Судя по отражению в зеркале, толстяк сидел за соседним столиком, позади Хуана, и поэтому его образ и его голос должны были проделать противоположно направленные пути, чтобы, встретившись, привлечь к себе внезапно обострившееся внимание. (Так же книга в витрине на бульваре Сен-Жермен: внезапный бросок вперед белой обложки «NRF» [2] , выпад на Хуана, как прежде – образ Элен, а теперь – фраза толстяка за столиком, просившего «замок с кровью»; как покорное согласие Хуана сесть за этот дурацкий столик в ресторане «Полидор» спиною ко всему миру.)

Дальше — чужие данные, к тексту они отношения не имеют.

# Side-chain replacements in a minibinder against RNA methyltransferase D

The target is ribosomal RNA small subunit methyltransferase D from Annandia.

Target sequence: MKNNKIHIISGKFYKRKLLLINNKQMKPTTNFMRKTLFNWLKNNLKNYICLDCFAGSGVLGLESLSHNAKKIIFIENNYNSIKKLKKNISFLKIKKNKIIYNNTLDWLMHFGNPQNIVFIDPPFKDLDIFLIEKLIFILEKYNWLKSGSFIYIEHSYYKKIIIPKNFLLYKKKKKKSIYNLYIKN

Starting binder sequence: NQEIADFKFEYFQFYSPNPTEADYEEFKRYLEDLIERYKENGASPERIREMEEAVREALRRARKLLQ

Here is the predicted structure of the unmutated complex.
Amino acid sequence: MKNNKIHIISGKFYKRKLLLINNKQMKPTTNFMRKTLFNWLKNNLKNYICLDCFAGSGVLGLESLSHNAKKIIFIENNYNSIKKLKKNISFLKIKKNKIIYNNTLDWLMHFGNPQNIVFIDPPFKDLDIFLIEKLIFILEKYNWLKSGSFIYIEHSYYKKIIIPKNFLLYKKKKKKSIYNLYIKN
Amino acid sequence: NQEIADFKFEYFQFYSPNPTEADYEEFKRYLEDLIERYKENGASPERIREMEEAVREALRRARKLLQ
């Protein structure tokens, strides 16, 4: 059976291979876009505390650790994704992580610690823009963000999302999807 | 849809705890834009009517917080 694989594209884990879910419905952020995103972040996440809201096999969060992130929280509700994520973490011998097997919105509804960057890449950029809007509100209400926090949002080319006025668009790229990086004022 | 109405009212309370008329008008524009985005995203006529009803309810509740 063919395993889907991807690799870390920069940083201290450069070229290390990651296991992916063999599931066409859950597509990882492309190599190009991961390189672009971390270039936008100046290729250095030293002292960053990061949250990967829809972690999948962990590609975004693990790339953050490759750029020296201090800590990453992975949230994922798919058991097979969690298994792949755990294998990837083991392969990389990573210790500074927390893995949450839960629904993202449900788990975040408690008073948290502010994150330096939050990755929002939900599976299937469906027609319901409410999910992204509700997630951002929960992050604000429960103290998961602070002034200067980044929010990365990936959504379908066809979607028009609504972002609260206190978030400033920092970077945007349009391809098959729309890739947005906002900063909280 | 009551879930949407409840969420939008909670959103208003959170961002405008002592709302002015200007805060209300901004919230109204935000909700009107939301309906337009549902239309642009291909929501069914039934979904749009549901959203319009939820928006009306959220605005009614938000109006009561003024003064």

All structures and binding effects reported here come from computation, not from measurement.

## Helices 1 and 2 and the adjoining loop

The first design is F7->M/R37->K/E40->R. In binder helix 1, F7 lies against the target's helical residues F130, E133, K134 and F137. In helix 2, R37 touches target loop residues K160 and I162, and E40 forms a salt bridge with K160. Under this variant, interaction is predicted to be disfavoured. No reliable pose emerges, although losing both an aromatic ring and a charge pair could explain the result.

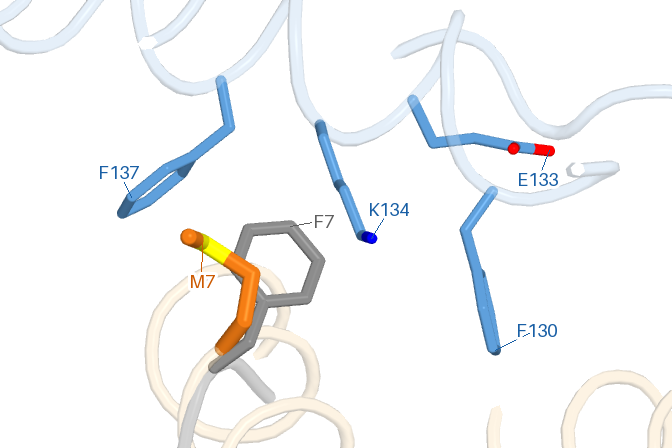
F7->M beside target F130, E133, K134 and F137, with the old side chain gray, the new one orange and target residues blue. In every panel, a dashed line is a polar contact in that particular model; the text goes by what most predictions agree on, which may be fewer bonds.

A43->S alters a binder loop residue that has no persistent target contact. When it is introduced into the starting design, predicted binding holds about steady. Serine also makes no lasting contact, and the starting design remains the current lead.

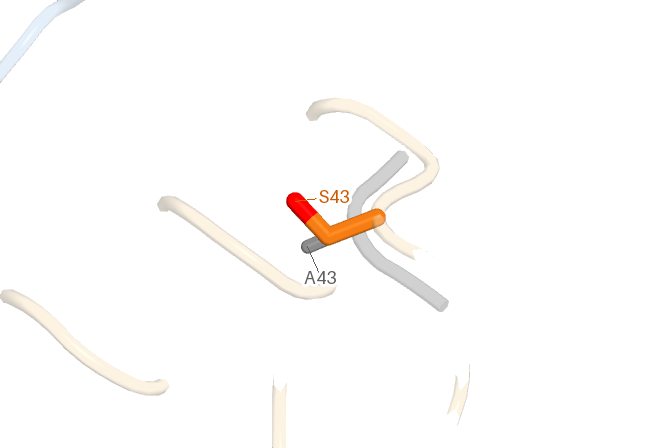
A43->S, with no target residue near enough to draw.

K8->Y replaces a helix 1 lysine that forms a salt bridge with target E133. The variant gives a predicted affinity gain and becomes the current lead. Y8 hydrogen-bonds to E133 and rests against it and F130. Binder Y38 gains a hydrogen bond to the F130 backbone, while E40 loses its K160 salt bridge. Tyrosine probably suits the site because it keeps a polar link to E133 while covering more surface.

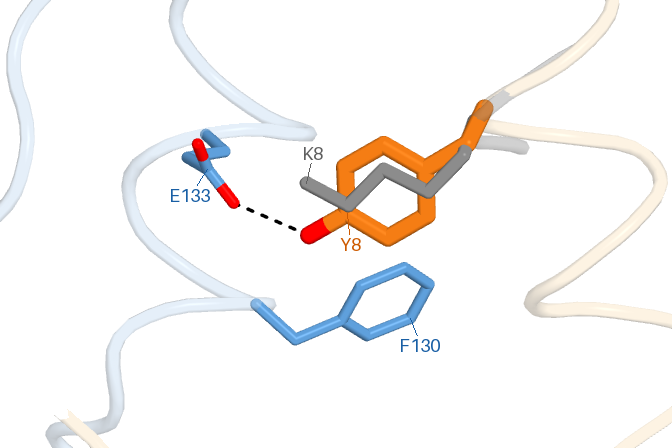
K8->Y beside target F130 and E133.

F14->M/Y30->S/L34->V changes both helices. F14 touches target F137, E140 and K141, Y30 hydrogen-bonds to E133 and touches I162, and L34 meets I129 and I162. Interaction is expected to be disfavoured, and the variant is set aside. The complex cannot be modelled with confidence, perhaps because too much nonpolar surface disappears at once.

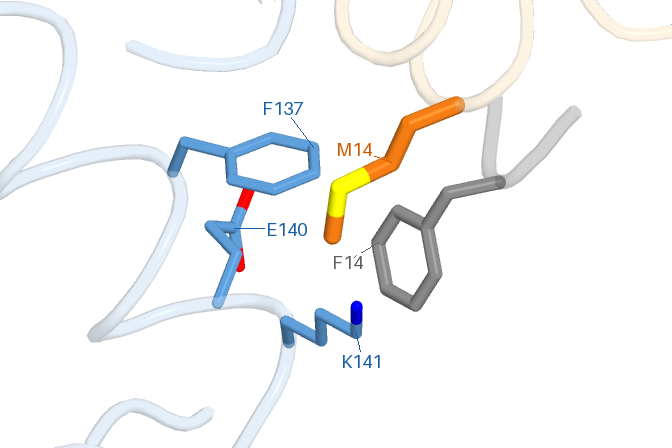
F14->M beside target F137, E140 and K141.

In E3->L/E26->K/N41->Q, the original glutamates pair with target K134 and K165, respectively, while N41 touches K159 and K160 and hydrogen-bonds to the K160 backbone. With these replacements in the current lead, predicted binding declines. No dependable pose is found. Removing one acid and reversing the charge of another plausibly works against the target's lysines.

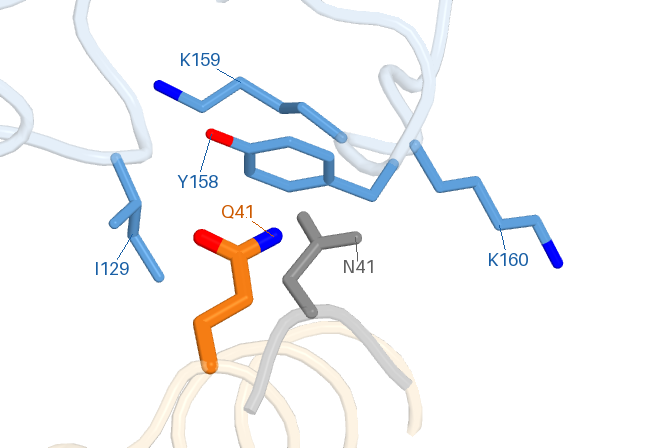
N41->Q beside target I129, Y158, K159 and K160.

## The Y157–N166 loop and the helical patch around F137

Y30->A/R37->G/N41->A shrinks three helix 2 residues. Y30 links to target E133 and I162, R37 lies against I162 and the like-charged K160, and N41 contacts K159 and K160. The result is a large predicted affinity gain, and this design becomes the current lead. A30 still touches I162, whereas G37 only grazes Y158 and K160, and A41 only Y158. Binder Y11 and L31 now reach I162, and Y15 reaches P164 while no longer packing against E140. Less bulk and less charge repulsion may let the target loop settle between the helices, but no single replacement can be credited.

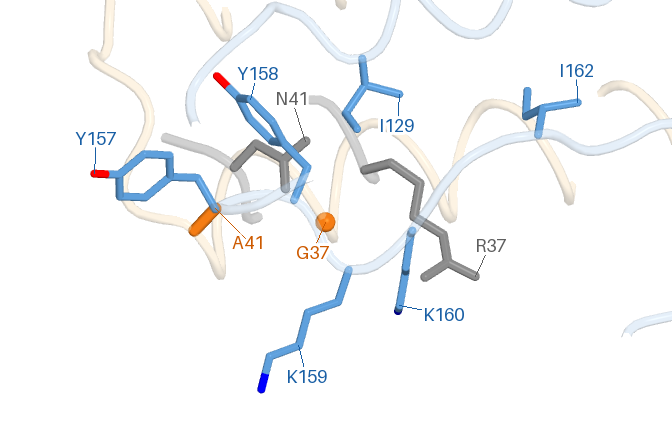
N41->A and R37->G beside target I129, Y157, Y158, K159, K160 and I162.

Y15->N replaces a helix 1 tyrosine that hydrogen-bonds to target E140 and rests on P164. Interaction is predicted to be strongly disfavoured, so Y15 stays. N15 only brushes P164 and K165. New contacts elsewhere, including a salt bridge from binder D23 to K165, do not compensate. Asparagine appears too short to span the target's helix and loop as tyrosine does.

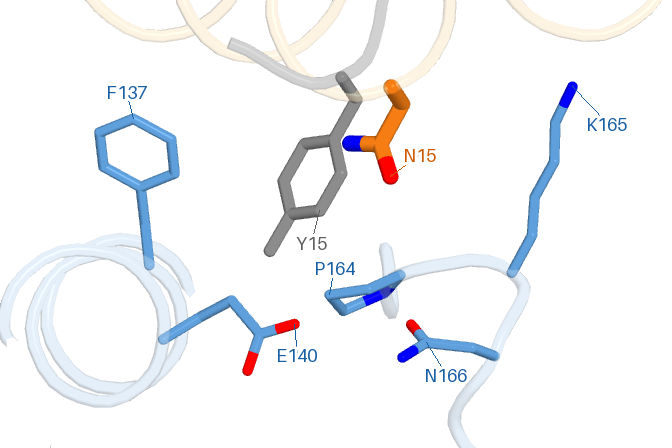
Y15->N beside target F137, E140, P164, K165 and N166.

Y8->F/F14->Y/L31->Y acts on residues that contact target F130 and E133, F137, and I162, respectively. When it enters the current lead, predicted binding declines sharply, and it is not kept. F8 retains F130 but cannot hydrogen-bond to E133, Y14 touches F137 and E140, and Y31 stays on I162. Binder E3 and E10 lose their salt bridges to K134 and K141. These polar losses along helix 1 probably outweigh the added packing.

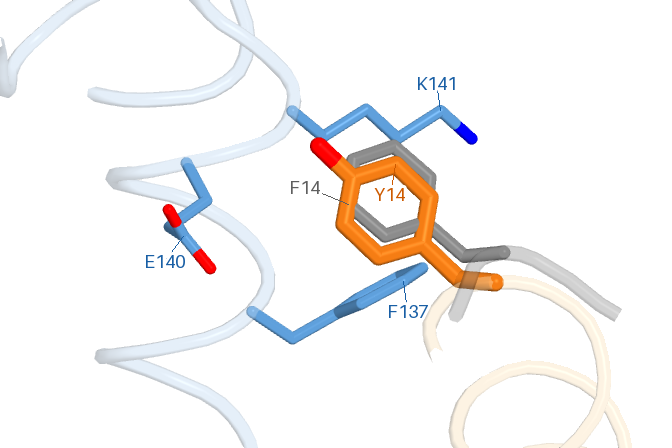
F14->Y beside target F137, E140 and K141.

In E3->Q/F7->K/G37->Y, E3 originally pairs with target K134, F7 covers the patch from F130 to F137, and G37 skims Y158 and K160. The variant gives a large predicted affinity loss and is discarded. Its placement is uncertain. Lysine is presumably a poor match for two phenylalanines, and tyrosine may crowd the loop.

Конечно, Хуан был единственным посетителем, для которого заказ толстяка имел второй смысл; автоматически, иронически, как умелый переводчик, привыкший мгновенно решать любую переводческую проблему в той борьбе с временем и безмолвием, которую воплощает его кабина при конференц-зале, он построил ловушку, если слово «ловушка» уместно для констатации того, что saignant [3] и sanglant [4] равноценны и что толстяк за столиком заказал «замок с кровью», – во всяком случае, Хуан построил эту ловушку, ничуть не подозревая, что смещение смысла во фразе вдруг заставит сгуститься другие образы, образы из далекого прошлого или нынешнего вечера, – книгу или графиню, образ Элен, покорное его согласие сесть спиною к залу за столик в глубине ресторана «Полидор». (И заказать бутылку «сильванера», и пить первый бокал охлажденного вина в тот момент, когда образ толстяка в зеркале и его голос, шедший из-за спины Хуана, разрешились в то, что Хуан не мог назвать, ибо слова «цепь» или «сгусток» были всего лишь попыткой локализовать на уровне речи нечто, проявлявшееся как мгновенное противоречие, нечто, обретавшее форму и одновременно растворявшееся, и это уже не могло быть выражено членораздельной речью кого бы то ни было, даже столь опытного переводчика, как Хуан.)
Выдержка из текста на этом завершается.